> _Task to complete_:
Work through the records below and copy every line that includes "acid".

Data entries
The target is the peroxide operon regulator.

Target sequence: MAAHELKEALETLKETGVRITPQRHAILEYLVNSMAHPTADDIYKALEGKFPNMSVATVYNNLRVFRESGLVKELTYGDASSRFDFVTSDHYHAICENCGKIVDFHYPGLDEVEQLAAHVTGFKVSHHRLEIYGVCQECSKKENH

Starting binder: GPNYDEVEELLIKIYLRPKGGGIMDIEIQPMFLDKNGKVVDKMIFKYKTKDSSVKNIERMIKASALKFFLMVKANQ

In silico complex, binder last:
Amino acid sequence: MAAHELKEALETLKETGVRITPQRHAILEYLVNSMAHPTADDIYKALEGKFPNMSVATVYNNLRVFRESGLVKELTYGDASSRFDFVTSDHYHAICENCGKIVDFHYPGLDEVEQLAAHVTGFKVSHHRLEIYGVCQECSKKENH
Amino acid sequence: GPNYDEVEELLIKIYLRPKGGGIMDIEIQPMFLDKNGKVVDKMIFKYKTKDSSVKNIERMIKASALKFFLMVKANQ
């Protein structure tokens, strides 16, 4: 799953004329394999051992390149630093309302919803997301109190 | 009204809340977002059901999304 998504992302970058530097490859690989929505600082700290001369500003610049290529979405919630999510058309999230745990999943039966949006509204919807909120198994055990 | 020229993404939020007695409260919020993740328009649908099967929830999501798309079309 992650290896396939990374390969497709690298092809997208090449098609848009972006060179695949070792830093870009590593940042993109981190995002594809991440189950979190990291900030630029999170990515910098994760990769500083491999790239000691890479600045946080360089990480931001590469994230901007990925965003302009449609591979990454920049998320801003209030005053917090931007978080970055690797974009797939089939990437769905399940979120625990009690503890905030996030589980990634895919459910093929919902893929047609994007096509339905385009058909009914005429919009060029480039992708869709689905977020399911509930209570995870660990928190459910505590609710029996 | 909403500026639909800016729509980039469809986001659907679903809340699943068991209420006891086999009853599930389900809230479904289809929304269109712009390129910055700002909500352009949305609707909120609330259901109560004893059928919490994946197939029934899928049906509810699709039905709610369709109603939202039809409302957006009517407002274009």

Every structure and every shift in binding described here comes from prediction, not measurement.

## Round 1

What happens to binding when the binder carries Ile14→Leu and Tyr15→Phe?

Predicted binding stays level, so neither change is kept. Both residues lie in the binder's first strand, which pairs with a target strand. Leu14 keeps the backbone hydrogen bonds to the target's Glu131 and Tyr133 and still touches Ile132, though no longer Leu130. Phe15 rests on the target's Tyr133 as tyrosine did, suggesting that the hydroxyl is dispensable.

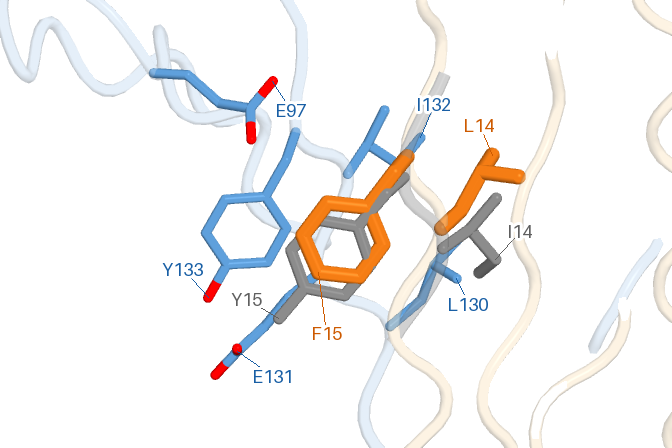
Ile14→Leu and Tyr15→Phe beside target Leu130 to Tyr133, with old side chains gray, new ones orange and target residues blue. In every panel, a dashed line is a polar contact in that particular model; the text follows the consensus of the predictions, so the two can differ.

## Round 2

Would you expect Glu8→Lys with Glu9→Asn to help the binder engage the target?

> _Response_:
Amino acid sequence: MAAHELKEALETLKETGVRITPQRHAILEYLVNSMAHPTADDIYKALEGKFPNMSVATVYNNLRVFRESGLVKELTYGDASSRFDFVTSDHYHAICENCGKIVDFHYPGLDEVEQLAAHVTGFKVSHHRLEIYGVCQECSKKENH
Amino acid sequence: GPNYDEVEELLIKIYLRPKGGGIMDIEIQPMFLDKNGKVVDKMIFKYKTKDSSVKNIERMIKASALKFFLMVKANQ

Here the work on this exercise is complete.